Stored items:
━━━

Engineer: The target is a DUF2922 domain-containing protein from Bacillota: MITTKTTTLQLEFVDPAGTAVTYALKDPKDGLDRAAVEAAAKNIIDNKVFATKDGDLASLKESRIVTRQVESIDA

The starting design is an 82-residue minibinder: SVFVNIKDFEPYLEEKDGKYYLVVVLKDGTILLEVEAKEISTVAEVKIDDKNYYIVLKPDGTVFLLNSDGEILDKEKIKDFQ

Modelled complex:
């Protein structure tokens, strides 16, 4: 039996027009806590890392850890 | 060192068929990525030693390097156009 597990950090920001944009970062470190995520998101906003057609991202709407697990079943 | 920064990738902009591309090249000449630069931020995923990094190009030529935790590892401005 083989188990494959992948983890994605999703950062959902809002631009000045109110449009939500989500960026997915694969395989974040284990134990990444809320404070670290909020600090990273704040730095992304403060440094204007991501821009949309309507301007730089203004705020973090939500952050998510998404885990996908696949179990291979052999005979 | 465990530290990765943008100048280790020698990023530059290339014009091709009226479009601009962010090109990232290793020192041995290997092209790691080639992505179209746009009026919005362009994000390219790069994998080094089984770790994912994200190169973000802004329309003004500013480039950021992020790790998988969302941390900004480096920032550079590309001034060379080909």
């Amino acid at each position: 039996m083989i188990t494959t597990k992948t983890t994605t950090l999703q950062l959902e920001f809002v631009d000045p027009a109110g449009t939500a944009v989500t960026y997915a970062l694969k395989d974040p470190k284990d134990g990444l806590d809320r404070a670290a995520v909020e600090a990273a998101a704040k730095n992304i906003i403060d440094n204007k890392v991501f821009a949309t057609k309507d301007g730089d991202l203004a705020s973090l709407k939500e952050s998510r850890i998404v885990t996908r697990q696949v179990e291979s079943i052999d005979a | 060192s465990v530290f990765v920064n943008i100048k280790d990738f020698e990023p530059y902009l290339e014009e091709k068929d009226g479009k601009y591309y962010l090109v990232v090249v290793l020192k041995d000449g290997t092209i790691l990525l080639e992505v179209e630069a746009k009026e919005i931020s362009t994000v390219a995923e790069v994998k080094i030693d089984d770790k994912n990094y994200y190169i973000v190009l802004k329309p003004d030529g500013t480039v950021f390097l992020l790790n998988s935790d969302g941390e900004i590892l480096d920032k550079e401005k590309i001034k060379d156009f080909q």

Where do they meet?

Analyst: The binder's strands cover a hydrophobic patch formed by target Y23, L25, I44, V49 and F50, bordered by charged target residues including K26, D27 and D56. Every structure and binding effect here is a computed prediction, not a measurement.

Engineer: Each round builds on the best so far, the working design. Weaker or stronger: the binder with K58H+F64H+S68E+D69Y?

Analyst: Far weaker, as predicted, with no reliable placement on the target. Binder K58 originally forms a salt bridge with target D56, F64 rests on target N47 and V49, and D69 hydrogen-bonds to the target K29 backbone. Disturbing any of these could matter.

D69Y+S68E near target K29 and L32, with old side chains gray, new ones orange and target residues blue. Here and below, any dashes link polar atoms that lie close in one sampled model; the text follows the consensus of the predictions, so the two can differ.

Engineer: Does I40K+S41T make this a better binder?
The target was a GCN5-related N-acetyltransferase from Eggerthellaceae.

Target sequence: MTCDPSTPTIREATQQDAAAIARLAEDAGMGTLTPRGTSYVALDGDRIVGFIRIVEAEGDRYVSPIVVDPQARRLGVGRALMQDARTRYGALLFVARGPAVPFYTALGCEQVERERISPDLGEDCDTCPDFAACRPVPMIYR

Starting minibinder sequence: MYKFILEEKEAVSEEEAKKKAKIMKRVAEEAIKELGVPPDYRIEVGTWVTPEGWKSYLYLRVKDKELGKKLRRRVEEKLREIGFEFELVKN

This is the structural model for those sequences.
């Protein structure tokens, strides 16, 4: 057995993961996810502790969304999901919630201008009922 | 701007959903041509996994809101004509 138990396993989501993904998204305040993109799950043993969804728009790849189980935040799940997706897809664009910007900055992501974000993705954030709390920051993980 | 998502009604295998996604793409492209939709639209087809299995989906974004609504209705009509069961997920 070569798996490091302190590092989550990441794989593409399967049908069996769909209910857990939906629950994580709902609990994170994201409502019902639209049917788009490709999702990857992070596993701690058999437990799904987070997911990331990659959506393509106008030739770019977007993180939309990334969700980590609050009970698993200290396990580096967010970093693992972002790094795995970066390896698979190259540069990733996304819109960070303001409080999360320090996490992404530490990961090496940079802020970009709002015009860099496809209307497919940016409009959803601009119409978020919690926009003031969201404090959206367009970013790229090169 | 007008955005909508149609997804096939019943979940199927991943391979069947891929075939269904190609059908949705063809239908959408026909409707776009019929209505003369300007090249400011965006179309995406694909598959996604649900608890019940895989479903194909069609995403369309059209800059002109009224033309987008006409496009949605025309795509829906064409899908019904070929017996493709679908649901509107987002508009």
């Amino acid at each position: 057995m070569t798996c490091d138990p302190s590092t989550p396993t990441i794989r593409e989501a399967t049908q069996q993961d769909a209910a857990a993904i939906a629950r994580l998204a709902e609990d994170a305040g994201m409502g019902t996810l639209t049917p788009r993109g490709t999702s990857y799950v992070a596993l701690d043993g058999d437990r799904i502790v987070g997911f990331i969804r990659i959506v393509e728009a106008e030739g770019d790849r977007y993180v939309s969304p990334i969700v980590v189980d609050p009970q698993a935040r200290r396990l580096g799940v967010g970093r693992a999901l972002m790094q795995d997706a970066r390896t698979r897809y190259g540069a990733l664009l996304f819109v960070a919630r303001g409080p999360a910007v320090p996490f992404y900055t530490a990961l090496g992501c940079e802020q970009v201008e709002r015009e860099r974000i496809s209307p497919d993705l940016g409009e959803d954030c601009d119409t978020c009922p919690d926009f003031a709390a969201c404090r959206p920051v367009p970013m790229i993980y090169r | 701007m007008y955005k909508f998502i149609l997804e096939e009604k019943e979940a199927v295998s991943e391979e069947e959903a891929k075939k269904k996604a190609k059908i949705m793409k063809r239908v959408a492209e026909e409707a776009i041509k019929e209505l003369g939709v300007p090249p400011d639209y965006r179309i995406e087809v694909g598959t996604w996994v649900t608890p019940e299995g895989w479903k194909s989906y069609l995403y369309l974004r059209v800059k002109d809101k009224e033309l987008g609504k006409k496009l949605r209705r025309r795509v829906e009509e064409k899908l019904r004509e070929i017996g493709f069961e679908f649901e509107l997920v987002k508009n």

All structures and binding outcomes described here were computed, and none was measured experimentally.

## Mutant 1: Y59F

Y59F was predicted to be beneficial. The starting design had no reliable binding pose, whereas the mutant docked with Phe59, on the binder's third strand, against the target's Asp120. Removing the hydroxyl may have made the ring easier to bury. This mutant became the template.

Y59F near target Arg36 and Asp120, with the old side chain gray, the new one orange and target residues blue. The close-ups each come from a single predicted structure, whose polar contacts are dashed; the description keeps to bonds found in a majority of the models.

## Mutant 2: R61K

━━━

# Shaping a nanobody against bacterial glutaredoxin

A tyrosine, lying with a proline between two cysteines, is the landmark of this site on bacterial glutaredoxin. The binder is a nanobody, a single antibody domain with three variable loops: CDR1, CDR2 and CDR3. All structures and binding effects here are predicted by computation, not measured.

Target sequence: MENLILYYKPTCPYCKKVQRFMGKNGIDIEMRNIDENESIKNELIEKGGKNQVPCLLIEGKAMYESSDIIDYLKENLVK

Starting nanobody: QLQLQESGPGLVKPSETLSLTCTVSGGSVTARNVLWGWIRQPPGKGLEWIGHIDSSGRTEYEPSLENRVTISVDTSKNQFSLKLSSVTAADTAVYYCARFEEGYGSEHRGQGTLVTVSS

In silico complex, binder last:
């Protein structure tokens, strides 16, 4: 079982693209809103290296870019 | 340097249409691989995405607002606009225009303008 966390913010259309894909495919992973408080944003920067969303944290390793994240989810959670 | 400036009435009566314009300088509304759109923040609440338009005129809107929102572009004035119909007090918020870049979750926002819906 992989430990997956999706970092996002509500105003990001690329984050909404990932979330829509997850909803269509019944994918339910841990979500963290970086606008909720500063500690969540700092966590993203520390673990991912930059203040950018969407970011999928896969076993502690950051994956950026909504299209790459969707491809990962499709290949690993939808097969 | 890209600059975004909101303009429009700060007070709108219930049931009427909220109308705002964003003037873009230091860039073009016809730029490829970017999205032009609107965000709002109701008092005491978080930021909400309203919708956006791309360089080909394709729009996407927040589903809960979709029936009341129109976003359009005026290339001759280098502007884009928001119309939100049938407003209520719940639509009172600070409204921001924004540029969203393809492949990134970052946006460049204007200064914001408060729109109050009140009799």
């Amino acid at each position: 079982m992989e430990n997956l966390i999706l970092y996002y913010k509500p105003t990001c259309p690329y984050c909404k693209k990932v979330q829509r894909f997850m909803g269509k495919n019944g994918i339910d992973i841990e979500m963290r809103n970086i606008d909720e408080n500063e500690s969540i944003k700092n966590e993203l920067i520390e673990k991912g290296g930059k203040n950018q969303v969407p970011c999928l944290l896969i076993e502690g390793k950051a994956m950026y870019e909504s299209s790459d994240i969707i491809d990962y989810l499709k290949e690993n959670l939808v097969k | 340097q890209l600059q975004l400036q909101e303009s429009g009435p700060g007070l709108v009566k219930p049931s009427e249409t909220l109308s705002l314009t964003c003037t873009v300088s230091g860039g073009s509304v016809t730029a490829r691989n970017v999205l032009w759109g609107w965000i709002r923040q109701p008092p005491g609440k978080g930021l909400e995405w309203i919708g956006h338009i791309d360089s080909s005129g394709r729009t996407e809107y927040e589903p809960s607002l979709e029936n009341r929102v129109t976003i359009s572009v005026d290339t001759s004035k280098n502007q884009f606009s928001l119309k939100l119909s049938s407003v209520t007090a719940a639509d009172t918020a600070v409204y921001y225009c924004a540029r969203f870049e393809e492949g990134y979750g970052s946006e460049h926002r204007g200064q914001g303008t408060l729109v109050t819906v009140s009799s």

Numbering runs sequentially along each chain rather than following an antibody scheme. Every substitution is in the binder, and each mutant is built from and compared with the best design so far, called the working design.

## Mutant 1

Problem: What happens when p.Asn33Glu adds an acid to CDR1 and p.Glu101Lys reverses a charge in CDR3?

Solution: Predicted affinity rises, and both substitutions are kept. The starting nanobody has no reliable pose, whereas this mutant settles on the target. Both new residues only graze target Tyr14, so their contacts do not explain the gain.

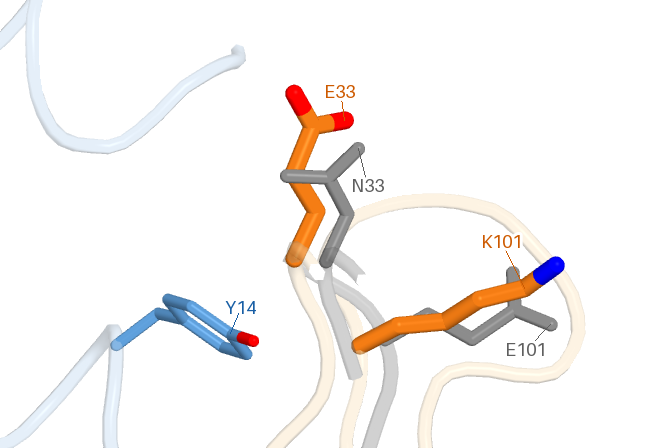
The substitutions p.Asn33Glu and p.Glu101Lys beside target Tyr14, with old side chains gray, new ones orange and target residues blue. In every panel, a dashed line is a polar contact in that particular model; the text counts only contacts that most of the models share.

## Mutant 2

━━━

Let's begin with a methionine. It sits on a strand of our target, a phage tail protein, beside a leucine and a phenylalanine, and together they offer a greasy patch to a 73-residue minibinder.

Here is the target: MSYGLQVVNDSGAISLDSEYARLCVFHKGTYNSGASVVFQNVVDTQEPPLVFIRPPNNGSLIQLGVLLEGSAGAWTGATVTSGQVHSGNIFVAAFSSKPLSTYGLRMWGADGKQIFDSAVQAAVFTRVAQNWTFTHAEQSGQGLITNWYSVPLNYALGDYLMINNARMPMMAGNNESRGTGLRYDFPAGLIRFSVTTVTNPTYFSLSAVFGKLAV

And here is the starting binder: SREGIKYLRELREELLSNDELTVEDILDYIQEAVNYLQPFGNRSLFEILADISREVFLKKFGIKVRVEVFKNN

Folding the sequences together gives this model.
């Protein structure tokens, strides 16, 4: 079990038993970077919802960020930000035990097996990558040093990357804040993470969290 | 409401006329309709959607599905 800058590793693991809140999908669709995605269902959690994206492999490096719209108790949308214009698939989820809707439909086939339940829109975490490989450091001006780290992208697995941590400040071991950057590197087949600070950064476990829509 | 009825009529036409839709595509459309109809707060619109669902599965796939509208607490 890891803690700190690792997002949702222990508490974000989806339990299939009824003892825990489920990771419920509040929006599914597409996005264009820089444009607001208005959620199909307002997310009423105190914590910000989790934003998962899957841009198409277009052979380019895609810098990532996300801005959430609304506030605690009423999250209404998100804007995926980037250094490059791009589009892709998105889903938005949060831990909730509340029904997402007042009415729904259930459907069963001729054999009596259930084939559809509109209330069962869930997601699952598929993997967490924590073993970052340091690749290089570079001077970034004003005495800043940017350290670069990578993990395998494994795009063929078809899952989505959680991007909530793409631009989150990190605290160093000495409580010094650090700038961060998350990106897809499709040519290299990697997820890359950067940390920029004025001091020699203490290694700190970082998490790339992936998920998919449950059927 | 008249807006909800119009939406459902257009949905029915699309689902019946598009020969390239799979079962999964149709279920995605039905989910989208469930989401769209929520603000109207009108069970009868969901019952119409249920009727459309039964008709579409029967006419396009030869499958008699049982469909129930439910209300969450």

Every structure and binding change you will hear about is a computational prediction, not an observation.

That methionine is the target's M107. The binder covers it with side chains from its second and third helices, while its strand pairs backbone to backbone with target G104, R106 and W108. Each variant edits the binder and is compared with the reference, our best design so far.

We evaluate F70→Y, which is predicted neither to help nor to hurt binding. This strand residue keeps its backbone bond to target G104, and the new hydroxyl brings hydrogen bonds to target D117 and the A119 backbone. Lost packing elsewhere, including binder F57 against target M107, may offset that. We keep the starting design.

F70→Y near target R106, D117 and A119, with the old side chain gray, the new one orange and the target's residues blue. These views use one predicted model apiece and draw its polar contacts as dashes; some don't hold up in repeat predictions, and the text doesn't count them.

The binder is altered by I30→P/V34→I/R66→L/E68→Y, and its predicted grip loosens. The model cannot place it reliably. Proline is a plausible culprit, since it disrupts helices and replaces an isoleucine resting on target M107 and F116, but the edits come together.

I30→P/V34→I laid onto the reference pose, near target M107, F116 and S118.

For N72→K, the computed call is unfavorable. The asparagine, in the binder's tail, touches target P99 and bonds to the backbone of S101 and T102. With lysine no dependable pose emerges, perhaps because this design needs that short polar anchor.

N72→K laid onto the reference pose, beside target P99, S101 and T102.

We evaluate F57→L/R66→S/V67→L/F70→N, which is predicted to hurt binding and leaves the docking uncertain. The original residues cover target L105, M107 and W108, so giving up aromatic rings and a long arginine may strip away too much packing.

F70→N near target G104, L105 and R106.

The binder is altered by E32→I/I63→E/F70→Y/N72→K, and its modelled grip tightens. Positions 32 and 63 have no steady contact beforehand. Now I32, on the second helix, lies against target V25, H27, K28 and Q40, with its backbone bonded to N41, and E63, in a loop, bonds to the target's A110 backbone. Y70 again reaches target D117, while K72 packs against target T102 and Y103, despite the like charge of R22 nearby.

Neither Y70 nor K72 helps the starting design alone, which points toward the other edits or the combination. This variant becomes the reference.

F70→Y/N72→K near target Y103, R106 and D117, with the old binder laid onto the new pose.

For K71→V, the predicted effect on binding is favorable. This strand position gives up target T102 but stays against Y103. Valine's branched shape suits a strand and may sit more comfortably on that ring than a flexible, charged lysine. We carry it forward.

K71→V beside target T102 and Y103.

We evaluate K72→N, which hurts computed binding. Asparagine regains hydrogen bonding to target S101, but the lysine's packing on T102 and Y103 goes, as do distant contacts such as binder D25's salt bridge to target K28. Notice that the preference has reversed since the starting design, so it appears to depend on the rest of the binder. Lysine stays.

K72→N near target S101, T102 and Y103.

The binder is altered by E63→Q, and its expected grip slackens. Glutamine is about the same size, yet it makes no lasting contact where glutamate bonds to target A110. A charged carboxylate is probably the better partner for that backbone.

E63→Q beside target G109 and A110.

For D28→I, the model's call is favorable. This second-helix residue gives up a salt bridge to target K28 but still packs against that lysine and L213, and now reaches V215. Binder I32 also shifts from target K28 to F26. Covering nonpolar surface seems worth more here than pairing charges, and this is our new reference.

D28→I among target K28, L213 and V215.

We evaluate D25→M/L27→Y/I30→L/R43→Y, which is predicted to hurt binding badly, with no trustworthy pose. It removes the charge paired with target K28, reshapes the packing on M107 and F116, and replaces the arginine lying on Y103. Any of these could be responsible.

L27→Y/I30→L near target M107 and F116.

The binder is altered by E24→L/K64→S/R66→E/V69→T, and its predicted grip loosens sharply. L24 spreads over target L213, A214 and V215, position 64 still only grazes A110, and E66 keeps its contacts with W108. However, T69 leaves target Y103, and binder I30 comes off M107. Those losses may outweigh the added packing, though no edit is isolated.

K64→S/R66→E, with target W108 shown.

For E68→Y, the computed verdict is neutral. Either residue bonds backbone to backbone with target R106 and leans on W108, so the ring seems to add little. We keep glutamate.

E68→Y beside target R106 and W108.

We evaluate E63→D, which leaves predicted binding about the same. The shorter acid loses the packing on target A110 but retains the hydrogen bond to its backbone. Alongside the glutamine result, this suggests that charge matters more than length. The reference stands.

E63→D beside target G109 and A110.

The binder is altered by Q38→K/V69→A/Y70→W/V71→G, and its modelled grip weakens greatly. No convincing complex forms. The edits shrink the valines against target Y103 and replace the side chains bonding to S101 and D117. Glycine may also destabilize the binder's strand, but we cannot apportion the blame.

━━━

The lines above from the one containing "Neither Y70 nor" through the one containing "K72→N near target S101, T102 and Y103." are to be set down exactly, and no others.

*RESULT FOR THIS EXERCISE*
Neither Y70 nor K72 helps the starting design alone, which points toward the other edits or the combination. This variant becomes the reference.

F70→Y/N72→K near target Y103, R106 and D117, with the old binder laid onto the new pose.

For K71→V, the predicted effect on binding is favorable. This strand position gives up target T102 but stays against Y103. Valine's branched shape suits a strand and may sit more comfortably on that ring than a flexible, charged lysine. We carry it forward.

K71→V beside target T102 and Y103.

We evaluate K72→N, which hurts computed binding. Asparagine regains hydrogen bonding to target S101, but the lysine's packing on T102 and Y103 goes, as do distant contacts such as binder D25's salt bridge to target K28. Notice that the preference has reversed since the starting design, so it appears to depend on the rest of the binder. Lysine stays.

K72→N near target S101, T102 and Y103.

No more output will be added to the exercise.